Collection entries
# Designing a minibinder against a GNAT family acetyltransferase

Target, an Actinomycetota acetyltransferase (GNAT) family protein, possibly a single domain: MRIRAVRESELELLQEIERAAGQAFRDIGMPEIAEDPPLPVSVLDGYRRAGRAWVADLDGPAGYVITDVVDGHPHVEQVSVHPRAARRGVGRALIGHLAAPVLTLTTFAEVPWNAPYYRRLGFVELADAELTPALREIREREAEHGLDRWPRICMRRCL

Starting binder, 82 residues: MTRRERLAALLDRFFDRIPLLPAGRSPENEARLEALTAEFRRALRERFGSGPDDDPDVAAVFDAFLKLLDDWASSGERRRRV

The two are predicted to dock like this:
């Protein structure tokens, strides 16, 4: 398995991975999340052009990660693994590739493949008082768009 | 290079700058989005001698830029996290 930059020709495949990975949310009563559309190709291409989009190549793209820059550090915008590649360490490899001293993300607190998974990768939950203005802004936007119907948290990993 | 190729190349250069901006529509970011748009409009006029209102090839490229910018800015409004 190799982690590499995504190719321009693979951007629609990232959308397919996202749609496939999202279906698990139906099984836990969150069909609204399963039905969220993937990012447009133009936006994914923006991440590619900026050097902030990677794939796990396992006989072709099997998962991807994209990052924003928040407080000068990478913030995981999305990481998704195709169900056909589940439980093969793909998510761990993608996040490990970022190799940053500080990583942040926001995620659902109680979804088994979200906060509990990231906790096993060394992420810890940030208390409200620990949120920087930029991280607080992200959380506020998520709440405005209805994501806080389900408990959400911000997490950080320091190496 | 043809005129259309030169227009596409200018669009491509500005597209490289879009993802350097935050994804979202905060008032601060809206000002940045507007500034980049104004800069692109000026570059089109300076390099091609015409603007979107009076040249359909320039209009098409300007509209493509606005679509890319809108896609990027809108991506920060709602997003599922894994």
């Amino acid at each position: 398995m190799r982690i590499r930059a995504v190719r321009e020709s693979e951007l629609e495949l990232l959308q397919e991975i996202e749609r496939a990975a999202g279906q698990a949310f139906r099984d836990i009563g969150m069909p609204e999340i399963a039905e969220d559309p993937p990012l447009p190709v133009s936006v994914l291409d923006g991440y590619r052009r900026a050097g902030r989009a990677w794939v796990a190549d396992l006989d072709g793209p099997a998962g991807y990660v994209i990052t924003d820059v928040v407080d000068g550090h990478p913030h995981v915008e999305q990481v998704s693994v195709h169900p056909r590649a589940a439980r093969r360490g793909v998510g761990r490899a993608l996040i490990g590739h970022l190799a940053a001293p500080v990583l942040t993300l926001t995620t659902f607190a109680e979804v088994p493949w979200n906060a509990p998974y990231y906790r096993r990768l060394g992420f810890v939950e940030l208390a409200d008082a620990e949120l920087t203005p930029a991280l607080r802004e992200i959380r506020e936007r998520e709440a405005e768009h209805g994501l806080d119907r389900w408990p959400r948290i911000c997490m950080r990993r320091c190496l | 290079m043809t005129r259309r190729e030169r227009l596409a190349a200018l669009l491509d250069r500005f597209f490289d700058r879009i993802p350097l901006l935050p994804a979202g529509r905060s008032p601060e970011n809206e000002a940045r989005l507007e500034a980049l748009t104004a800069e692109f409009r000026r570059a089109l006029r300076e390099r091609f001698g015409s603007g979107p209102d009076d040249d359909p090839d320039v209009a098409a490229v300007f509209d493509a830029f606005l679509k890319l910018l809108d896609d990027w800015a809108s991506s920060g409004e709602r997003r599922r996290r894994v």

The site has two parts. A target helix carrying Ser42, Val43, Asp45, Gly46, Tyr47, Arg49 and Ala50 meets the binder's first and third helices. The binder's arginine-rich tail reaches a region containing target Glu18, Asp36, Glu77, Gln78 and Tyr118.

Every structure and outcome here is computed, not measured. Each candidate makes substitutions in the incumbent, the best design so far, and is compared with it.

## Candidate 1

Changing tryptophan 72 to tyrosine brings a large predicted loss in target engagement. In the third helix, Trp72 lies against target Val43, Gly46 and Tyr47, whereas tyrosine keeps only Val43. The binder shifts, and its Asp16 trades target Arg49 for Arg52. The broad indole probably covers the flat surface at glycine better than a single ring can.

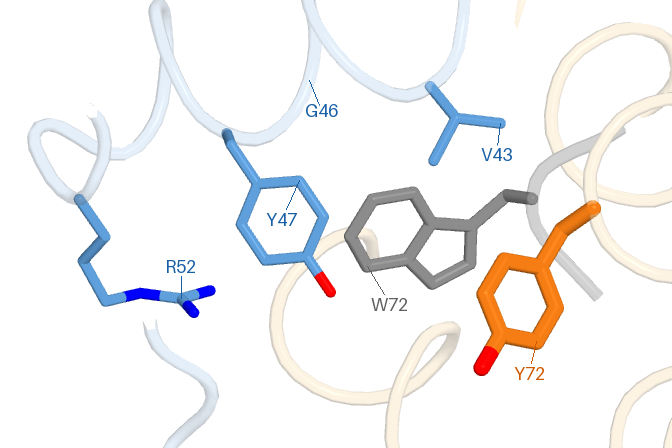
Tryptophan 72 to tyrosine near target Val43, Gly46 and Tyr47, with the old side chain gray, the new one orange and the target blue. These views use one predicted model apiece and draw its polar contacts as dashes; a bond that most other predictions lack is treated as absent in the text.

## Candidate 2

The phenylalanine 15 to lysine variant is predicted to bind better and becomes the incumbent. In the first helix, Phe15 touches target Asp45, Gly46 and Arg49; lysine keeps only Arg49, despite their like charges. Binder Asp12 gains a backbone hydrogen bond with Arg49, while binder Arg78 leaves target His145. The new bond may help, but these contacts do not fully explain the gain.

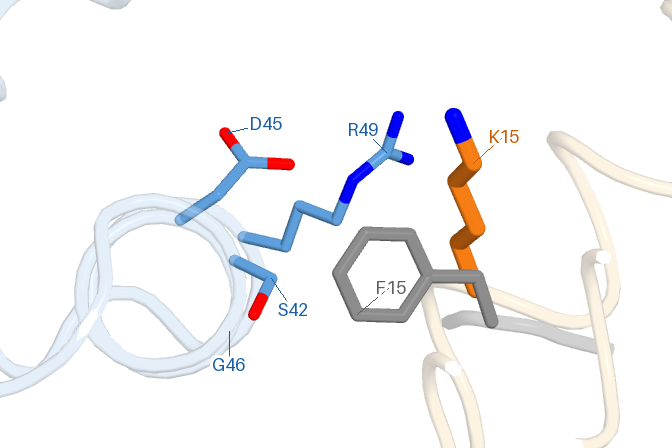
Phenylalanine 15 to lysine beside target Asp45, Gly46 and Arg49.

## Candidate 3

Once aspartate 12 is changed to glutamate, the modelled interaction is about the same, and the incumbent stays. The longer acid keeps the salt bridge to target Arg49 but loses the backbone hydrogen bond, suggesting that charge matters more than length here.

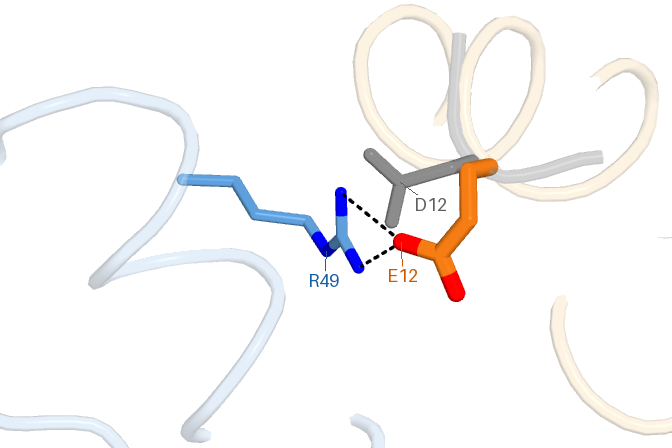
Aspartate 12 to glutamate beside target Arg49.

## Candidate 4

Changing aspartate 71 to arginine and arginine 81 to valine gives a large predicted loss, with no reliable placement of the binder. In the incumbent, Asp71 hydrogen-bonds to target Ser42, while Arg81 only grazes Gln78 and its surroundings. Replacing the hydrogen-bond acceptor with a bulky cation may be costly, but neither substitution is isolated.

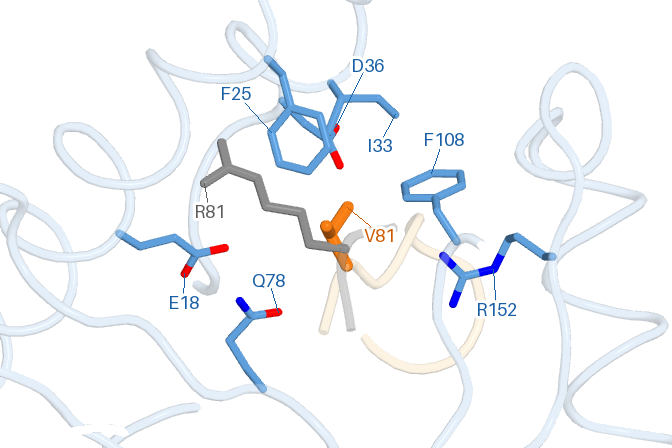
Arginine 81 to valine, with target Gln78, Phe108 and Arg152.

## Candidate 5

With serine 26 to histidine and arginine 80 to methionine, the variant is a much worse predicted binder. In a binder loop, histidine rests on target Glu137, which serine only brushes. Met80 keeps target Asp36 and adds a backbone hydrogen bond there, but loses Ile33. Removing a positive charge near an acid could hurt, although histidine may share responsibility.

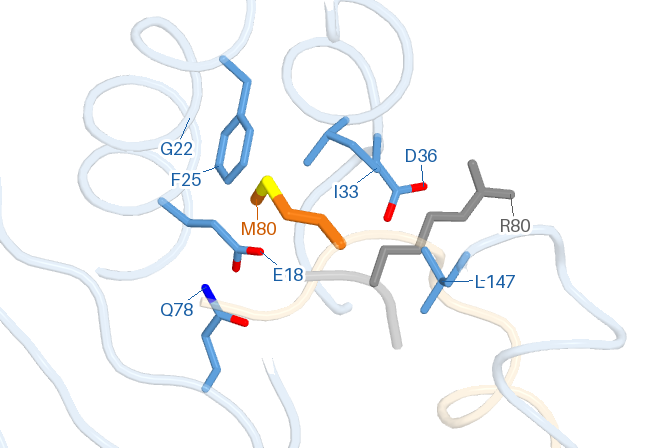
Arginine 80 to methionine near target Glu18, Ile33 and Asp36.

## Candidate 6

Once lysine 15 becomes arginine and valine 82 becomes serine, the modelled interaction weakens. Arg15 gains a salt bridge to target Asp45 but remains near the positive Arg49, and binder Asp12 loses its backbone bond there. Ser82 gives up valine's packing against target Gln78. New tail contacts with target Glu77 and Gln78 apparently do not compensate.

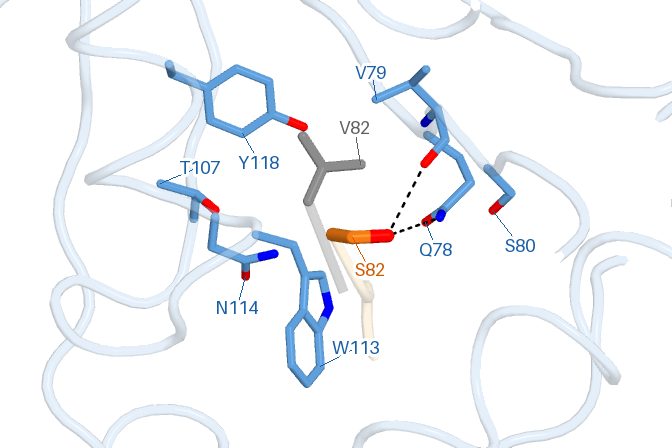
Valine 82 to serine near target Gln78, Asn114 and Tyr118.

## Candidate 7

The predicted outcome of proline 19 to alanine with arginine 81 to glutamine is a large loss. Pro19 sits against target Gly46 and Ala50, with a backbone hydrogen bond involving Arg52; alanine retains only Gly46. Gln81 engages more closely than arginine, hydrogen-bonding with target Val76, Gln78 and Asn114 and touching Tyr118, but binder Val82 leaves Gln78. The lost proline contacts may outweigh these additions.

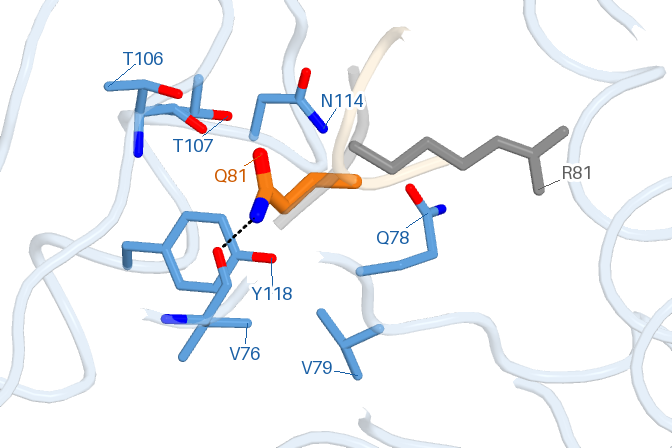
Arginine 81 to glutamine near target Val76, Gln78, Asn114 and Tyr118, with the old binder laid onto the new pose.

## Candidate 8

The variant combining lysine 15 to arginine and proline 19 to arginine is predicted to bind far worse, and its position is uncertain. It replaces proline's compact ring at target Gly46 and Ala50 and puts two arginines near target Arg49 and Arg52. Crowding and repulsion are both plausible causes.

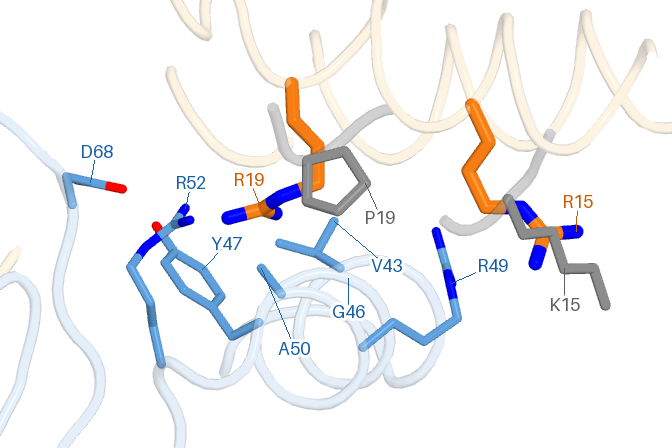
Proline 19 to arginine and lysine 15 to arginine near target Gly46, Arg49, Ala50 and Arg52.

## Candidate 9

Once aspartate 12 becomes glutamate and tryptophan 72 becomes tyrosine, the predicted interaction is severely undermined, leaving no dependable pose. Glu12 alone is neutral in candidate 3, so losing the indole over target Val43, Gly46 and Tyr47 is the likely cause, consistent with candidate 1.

Task prompt
If a line of the records above contains the word "ring", count it; then give the total and nothing more.

Answer space
2